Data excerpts
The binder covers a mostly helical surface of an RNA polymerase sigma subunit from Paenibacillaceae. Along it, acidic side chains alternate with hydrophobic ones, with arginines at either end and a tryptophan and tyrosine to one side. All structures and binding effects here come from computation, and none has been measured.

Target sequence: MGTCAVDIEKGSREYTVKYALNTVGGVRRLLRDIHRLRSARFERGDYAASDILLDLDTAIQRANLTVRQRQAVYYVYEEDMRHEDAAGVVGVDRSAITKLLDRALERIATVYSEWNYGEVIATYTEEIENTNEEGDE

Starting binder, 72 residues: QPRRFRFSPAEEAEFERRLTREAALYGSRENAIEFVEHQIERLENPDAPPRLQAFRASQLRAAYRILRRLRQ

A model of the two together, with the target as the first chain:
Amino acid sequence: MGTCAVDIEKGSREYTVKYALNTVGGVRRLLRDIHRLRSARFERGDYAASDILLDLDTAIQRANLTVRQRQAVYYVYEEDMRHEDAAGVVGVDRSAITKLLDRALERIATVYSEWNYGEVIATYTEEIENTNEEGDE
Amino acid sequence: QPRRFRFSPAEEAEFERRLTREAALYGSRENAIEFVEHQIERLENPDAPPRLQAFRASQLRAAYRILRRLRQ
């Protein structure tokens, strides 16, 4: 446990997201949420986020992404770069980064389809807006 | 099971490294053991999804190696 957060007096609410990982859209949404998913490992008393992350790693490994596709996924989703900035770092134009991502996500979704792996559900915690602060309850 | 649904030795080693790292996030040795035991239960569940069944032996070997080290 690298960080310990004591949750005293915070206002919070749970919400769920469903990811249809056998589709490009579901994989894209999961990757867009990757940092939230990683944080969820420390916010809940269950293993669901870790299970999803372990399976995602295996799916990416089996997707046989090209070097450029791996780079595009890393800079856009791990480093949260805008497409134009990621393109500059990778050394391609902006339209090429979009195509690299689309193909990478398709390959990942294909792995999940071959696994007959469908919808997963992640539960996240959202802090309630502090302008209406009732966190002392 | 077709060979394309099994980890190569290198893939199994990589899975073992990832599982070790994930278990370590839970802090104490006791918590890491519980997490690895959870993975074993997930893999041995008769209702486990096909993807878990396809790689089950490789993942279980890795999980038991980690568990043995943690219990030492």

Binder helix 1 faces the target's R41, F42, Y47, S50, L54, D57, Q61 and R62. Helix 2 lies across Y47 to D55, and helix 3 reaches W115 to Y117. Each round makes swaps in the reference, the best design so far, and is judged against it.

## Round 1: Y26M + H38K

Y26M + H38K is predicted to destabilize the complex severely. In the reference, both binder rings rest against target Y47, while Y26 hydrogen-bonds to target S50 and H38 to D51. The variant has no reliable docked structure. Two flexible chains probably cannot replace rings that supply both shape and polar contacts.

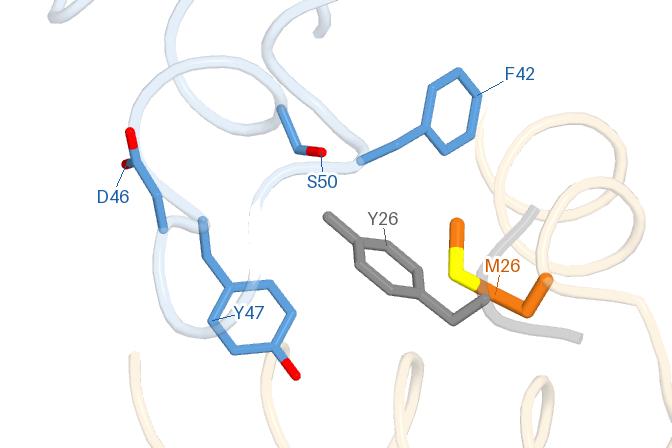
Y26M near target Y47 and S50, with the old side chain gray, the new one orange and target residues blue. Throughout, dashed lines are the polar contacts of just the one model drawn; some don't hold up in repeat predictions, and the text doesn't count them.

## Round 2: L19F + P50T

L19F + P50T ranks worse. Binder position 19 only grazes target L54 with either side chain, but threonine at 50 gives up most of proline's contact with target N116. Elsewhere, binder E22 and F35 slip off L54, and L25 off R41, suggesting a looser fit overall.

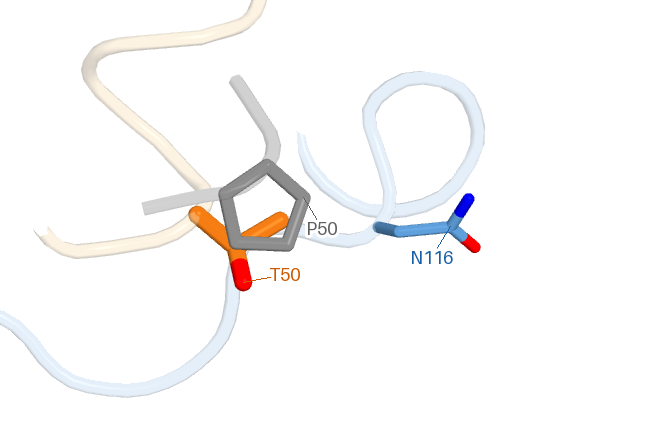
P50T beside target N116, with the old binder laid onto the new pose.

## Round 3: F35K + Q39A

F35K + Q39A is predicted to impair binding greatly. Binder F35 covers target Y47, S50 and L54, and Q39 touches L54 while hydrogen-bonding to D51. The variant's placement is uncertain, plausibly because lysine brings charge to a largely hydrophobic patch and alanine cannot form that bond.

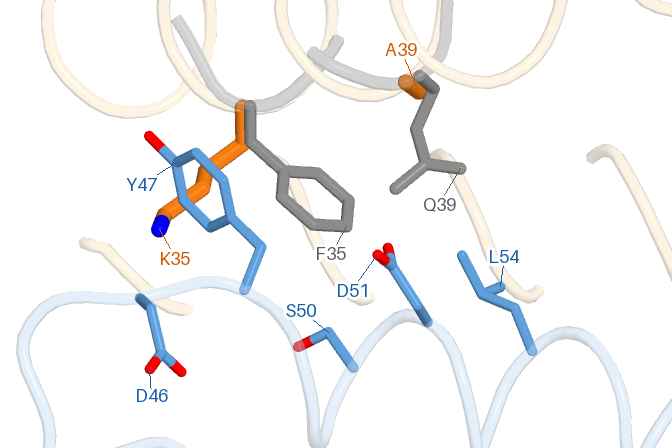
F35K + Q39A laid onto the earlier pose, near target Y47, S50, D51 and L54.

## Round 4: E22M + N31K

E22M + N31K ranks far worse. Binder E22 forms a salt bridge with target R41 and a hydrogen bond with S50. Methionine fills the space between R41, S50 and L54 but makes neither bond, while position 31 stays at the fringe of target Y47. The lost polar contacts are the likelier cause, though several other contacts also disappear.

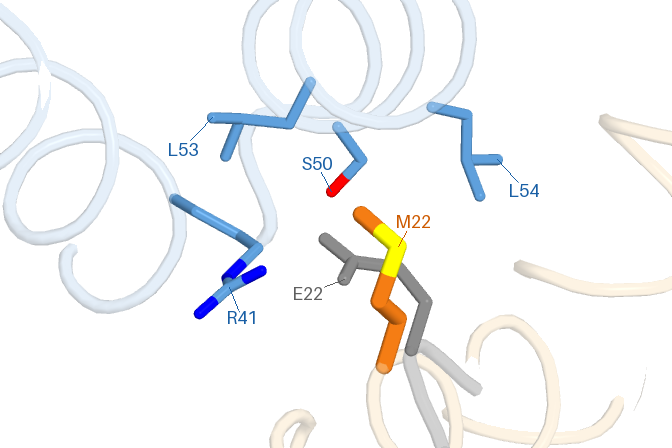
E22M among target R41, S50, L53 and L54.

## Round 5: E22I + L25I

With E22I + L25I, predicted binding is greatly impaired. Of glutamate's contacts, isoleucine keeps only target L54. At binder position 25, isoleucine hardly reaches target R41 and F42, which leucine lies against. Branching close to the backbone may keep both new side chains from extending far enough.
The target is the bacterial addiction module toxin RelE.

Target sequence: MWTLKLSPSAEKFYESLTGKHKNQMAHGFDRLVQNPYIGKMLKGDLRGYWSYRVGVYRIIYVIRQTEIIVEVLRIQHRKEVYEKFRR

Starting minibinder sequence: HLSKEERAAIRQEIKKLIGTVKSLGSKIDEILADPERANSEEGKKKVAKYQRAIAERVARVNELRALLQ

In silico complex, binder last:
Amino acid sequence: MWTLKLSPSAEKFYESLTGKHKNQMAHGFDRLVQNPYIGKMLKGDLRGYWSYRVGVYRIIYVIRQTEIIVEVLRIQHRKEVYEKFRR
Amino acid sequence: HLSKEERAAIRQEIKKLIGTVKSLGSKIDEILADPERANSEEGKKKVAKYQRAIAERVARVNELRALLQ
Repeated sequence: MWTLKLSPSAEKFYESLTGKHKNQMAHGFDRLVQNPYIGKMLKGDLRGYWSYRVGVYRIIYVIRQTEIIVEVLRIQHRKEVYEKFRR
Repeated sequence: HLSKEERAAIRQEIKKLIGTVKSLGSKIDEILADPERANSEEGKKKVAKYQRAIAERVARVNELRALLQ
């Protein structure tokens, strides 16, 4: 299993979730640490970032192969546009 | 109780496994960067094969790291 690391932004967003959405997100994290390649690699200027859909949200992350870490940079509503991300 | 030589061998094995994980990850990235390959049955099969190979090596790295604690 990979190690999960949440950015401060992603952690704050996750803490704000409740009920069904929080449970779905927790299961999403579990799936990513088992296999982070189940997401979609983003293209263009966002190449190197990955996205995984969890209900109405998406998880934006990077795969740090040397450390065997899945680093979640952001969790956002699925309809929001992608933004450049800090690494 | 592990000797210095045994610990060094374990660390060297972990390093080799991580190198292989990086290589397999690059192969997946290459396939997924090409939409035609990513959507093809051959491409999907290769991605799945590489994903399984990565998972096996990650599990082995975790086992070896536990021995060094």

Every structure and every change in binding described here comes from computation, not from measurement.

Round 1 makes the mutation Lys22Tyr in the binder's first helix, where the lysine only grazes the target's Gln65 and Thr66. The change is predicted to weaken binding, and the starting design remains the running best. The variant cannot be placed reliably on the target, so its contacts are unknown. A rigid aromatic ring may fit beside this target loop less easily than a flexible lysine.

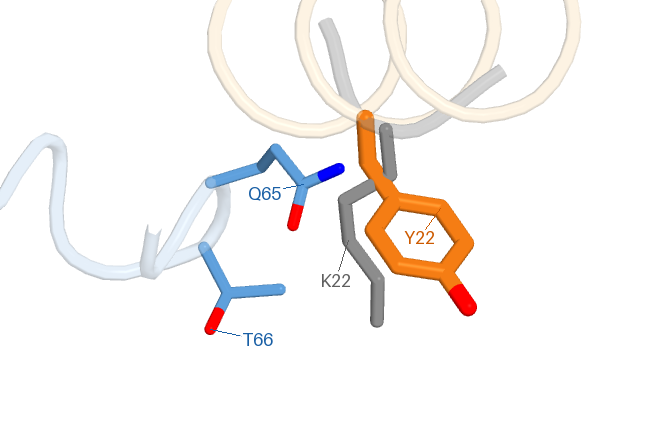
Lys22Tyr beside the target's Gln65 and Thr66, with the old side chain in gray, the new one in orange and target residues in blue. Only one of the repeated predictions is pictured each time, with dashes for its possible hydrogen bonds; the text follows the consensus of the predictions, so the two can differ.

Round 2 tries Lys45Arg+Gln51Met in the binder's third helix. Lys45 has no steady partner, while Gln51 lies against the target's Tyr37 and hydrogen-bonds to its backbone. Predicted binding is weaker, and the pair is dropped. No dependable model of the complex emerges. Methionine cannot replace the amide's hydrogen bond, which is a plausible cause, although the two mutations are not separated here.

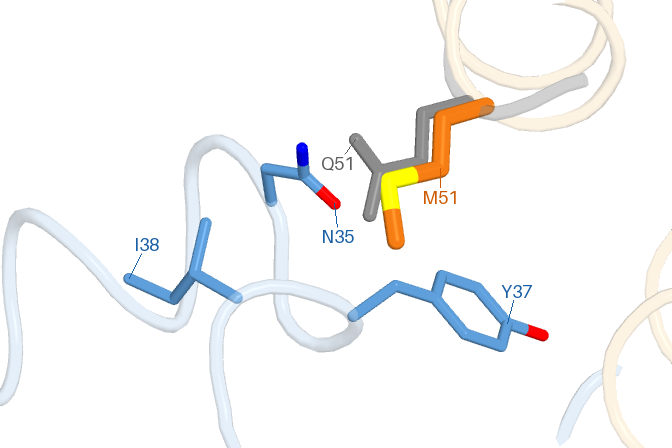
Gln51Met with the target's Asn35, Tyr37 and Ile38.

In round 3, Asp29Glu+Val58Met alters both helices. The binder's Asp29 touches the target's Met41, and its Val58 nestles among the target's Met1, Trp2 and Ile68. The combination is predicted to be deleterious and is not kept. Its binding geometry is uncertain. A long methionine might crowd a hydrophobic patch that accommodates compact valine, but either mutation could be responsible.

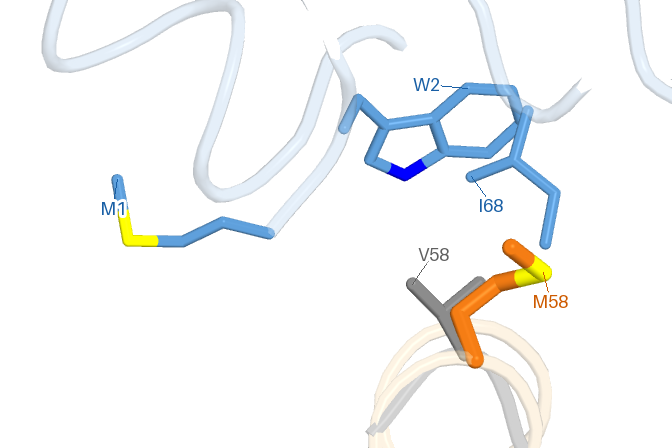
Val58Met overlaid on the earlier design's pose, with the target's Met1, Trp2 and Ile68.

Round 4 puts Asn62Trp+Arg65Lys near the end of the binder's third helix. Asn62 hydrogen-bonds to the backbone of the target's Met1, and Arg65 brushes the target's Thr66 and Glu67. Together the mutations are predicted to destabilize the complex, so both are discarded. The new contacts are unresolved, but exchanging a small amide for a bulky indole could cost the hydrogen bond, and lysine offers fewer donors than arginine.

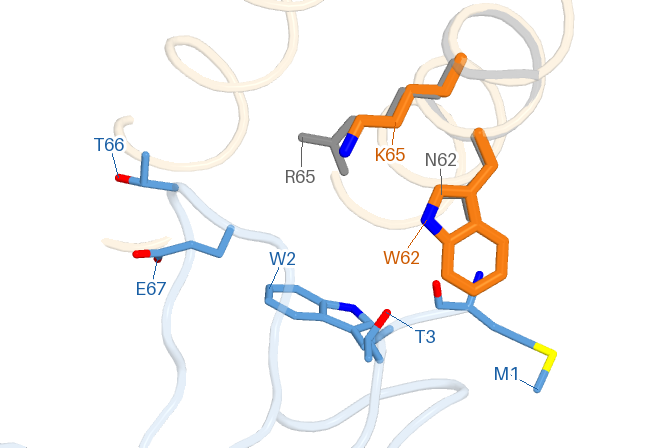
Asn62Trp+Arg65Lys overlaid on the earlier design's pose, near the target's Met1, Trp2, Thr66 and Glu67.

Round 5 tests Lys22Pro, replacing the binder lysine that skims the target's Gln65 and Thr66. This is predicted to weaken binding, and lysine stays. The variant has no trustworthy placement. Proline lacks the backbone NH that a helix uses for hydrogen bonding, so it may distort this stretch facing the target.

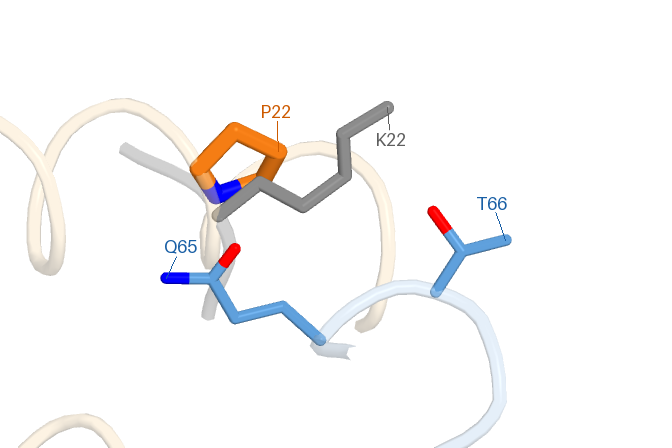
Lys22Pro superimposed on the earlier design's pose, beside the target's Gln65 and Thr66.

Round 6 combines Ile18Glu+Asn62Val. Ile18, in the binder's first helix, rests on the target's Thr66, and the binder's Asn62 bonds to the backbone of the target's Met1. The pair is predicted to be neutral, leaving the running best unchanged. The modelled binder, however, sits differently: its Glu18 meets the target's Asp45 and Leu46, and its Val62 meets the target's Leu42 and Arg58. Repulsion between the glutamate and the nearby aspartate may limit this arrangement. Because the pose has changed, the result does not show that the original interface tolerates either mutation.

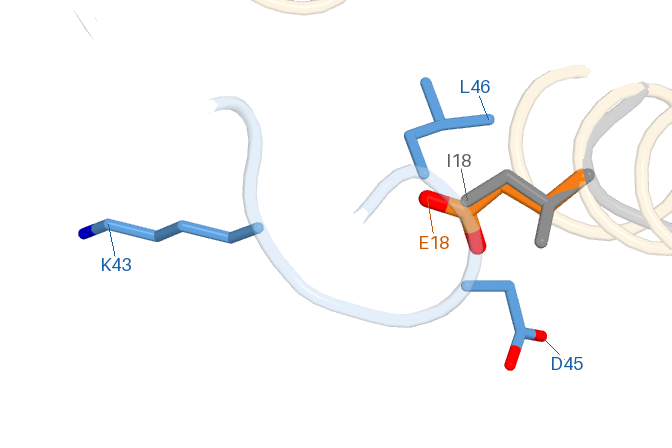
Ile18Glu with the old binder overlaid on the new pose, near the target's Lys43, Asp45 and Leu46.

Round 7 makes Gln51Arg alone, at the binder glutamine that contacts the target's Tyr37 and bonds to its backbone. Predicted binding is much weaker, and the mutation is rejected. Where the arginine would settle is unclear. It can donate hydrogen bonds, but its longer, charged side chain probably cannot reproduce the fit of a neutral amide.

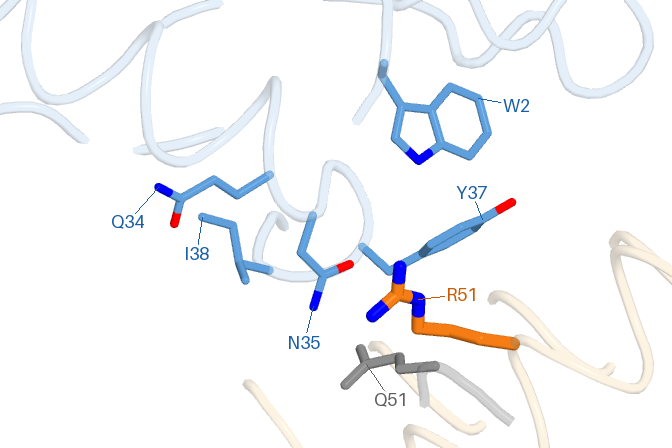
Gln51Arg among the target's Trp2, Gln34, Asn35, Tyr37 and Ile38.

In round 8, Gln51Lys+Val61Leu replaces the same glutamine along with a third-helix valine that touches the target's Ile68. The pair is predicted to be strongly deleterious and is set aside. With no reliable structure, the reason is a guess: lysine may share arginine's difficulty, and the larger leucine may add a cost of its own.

_WHAT IS REQUIRED_
Each line in the data that holds the string "best" needs to be copied.

_EXERCISE RESULT_
Binder helix 1 faces the target's R41, F42, Y47, S50, L54, D57, Q61 and R62. Helix 2 lies across Y47 to D55, and helix 3 reaches W115 to Y117. Each round makes swaps in the reference, the best design so far, and is judged against it.
Round 1 makes the mutation Lys22Tyr in the binder's first helix, where the lysine only grazes the target's Gln65 and Thr66. The change is predicted to weaken binding, and the starting design remains the running best. The variant cannot be placed reliably on the target, so its contacts are unknown. A rigid aromatic ring may fit beside this target loop less easily than a flexible lysine.
Round 6 combines Ile18Glu+Asn62Val. Ile18, in the binder's first helix, rests on the target's Thr66, and the binder's Asn62 bonds to the backbone of the target's Met1. The pair is predicted to be neutral, leaving the running best unchanged. The modelled binder, however, sits differently: its Glu18 meets the target's Asp45 and Leu46, and its Val62 meets the target's Leu42 and Arg58. Repulsion between the glutamate and the nearby aspartate may limit this arrangement. Because the pose has changed, the result does not show that the original interface tolerates either mutation.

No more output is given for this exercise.